WORK TO BE COMPLETED: When a line in the entries contains the word "tightly", copy that line in full.

GIVEN DATA below:

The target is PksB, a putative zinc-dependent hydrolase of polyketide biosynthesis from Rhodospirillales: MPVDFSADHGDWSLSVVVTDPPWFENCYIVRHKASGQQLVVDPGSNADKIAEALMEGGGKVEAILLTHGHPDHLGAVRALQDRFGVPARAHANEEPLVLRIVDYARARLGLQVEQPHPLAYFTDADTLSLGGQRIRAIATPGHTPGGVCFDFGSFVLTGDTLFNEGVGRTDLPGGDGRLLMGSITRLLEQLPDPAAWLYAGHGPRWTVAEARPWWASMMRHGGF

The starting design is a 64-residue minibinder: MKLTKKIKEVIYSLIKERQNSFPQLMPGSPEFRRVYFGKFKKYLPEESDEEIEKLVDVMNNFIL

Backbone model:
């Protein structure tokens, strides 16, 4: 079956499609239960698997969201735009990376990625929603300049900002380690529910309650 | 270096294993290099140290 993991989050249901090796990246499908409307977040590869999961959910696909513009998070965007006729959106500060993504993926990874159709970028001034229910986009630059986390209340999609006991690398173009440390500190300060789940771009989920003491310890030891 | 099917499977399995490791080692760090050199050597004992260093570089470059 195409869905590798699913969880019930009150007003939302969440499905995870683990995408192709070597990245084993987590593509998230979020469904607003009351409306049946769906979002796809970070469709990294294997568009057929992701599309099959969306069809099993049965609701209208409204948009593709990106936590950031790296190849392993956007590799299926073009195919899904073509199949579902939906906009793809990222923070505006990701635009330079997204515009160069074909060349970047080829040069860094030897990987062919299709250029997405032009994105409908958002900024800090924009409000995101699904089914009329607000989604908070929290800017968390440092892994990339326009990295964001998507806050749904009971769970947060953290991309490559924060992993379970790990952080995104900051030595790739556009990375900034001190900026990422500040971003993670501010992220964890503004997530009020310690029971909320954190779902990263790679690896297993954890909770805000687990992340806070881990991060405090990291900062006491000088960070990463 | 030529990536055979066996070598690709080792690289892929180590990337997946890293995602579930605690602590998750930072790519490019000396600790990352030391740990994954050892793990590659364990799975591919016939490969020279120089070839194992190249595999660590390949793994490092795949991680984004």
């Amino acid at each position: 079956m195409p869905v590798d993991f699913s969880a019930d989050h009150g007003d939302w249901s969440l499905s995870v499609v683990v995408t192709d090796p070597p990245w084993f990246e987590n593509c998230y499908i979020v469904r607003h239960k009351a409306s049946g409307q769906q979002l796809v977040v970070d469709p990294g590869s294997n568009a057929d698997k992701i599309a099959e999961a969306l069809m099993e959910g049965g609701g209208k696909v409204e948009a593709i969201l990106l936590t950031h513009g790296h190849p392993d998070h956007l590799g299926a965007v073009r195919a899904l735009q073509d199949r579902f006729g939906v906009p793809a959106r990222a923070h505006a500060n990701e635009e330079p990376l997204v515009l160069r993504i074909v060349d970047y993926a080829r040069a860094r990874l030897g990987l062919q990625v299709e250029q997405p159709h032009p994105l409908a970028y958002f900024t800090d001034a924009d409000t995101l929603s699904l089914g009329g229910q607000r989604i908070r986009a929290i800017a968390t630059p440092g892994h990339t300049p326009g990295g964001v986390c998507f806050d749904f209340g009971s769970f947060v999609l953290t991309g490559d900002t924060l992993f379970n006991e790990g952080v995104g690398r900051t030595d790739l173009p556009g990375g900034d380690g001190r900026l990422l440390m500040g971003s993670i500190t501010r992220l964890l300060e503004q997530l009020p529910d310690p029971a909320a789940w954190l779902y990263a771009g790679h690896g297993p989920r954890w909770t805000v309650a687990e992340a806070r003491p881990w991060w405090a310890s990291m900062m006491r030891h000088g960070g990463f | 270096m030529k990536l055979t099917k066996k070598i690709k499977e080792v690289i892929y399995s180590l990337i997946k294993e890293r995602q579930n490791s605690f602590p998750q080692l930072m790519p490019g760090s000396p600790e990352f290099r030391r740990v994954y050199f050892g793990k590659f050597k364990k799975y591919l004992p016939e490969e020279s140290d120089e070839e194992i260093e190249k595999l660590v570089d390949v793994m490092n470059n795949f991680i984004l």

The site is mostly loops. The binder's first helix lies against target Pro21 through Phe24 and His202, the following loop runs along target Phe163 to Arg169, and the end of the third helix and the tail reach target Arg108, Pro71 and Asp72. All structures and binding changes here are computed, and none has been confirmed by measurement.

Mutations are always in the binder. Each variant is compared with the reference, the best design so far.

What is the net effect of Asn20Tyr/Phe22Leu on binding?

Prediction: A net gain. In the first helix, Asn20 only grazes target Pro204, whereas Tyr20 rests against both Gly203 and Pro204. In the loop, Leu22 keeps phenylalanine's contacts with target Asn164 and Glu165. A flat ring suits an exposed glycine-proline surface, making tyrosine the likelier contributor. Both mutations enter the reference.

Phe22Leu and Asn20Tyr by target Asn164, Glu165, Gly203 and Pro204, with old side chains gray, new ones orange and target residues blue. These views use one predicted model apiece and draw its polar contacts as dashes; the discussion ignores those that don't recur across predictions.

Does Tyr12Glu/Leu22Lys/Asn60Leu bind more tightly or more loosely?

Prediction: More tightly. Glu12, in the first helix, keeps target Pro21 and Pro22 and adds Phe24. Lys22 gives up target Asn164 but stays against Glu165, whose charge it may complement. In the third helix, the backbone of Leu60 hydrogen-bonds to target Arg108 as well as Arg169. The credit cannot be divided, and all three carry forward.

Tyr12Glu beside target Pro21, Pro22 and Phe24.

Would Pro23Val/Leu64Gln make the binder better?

End of GIVEN DATA.
GIVEN DATA below:

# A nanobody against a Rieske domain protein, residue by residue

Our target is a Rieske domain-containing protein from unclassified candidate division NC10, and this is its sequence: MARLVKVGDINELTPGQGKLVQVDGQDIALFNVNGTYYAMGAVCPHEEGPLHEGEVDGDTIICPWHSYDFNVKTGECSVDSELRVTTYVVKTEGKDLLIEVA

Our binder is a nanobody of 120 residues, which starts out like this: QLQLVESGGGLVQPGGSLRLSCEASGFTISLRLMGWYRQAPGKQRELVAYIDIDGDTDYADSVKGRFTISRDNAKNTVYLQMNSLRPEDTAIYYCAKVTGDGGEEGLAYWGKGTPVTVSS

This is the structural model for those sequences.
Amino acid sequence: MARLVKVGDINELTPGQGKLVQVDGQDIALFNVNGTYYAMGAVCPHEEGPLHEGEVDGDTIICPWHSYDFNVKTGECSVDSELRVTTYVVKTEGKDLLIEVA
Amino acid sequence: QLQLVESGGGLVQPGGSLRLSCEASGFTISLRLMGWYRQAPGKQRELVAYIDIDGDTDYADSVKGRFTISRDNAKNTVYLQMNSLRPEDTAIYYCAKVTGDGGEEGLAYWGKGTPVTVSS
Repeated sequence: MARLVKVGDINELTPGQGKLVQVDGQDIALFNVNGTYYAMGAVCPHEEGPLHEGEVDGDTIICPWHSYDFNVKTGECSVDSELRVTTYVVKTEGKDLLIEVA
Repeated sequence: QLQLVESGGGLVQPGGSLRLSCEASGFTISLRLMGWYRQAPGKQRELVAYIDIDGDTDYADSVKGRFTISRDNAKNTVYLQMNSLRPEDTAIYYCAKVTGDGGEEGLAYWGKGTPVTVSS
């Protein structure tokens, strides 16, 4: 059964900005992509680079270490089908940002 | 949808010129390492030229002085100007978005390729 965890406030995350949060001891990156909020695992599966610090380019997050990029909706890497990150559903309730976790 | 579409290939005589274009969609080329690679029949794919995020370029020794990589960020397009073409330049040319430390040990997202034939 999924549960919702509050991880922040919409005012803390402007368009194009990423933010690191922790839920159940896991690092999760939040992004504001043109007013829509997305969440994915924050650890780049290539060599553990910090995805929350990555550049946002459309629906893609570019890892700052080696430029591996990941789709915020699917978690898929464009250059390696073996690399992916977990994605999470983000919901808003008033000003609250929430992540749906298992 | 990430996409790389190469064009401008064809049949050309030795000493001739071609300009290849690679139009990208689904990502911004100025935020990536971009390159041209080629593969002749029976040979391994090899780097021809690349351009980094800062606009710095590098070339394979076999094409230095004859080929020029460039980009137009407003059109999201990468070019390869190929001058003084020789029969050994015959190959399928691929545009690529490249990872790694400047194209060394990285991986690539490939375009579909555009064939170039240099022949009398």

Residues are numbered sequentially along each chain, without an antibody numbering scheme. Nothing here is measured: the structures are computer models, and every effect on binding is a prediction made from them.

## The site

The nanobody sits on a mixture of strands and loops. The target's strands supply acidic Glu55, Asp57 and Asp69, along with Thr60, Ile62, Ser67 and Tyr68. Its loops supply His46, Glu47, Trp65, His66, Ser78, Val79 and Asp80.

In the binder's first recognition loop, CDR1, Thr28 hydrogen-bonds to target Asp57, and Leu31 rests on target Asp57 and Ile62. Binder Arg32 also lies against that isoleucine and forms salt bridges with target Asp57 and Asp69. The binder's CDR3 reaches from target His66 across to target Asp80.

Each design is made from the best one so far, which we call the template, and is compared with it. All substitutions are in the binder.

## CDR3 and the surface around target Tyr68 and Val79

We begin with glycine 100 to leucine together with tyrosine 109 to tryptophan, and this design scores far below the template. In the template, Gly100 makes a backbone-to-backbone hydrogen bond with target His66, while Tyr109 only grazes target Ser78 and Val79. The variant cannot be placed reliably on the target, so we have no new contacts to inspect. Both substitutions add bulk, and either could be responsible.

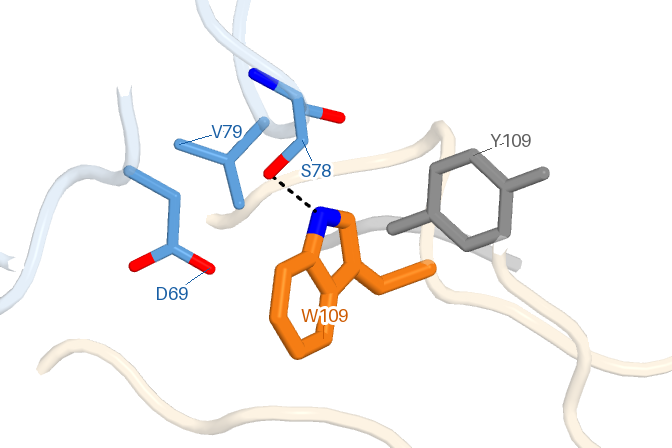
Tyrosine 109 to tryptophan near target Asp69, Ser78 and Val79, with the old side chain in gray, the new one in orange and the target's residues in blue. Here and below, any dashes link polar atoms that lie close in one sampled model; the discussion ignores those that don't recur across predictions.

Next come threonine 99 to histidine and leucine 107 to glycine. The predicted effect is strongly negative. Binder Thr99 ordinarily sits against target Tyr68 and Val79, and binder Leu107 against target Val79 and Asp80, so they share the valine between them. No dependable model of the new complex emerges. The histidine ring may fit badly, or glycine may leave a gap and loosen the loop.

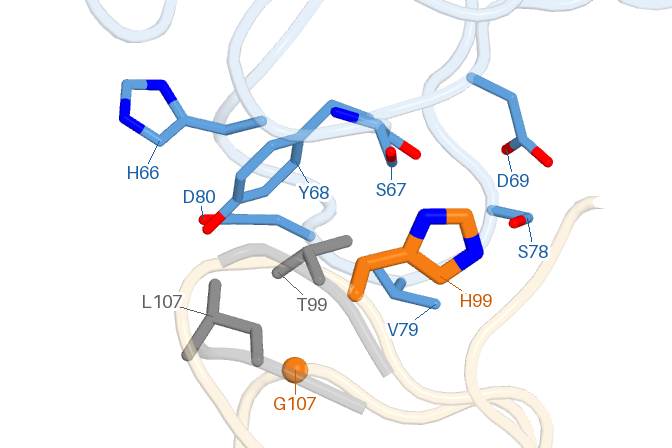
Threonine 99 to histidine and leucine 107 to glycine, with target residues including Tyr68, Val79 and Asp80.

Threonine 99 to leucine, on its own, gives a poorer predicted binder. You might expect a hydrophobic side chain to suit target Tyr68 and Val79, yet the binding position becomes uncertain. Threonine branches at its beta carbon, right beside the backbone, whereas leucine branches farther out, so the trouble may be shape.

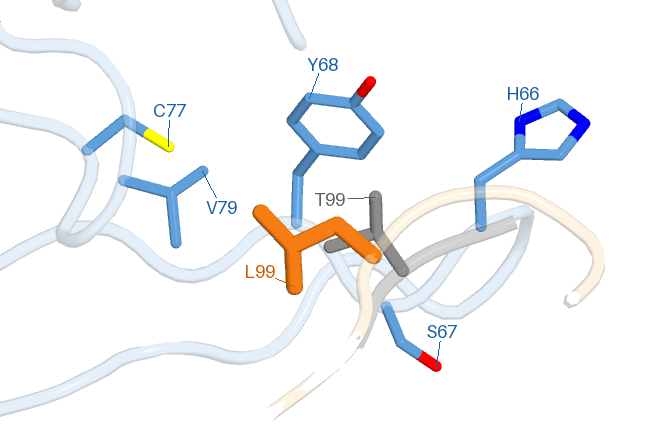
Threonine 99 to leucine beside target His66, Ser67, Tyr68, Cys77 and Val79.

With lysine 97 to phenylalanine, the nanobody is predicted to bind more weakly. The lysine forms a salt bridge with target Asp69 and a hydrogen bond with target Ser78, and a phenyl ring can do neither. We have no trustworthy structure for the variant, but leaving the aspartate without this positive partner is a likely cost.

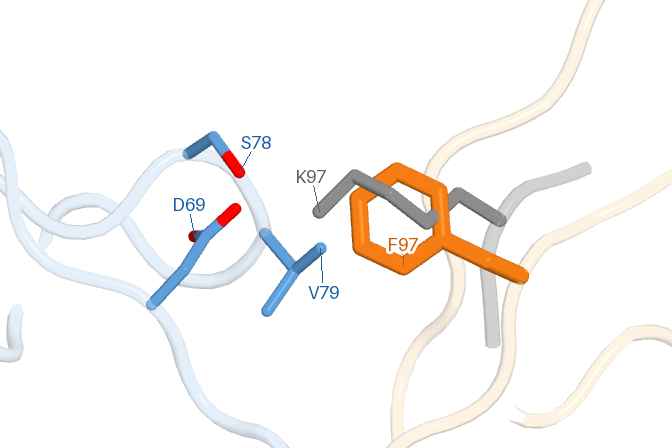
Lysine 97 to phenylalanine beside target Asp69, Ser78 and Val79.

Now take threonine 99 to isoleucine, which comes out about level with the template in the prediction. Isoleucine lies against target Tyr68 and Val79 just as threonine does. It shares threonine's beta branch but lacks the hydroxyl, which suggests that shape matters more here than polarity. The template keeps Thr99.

End of GIVEN DATA.
GIVEN DATA below:

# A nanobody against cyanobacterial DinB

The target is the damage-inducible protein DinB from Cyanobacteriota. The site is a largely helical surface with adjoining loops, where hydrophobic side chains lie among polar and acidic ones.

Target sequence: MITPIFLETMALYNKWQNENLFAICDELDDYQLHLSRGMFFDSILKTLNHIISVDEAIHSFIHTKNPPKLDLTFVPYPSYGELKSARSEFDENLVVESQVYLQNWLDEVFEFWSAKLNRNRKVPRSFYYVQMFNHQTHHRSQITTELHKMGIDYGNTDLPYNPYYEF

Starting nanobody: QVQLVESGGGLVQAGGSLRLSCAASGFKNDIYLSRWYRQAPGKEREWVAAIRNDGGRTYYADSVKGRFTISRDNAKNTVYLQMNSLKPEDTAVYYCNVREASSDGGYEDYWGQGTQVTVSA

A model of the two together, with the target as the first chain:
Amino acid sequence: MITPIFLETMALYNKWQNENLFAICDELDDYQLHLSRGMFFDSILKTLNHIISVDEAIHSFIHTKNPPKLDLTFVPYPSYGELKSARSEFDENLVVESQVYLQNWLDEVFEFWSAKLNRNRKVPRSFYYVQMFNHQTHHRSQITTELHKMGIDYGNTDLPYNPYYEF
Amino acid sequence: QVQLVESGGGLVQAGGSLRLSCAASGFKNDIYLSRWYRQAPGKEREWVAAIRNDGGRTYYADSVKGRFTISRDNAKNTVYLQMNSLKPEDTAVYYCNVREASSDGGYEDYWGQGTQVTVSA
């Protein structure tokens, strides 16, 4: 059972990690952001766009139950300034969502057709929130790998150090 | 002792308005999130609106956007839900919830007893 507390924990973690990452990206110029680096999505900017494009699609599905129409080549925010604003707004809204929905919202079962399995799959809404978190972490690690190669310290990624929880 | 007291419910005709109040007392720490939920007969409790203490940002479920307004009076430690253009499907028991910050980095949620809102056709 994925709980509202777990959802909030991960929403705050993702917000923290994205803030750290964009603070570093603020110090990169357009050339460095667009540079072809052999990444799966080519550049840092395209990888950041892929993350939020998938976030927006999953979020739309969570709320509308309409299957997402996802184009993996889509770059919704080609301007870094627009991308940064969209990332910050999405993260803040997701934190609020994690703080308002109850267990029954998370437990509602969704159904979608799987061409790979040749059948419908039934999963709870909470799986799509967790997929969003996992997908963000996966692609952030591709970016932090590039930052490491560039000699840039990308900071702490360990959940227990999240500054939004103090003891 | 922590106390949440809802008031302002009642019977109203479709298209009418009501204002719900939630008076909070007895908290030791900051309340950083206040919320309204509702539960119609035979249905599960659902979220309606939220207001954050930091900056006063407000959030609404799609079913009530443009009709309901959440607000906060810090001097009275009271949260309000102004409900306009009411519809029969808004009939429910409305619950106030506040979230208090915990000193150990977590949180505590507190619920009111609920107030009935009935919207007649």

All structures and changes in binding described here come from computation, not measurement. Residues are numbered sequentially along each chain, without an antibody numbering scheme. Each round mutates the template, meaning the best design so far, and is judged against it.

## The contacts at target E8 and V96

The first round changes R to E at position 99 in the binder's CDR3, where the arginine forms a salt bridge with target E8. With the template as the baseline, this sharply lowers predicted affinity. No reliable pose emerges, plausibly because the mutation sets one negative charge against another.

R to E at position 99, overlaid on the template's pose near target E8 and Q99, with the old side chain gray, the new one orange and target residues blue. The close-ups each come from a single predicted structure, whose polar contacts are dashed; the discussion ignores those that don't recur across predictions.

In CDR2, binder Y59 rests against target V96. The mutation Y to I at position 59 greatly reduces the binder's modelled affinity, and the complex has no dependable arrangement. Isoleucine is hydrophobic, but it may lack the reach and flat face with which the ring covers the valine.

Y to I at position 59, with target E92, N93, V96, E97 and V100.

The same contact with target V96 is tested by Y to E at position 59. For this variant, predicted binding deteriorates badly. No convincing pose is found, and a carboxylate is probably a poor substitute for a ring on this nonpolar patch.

End of GIVEN DATA.

RESULT OF THE TASK:
Does Tyr12Glu/Leu22Lys/Asn60Leu bind more tightly or more loosely?
Prediction: More tightly. Glu12, in the first helix, keeps target Pro21 and Pro22 and adds Phe24. Lys22 gives up target Asn164 but stays against Glu165, whose charge it may complement. In the third helix, the backbone of Leu60 hydrogen-bonds to target Arg108 as well as Arg169. The credit cannot be divided, and all three carry forward.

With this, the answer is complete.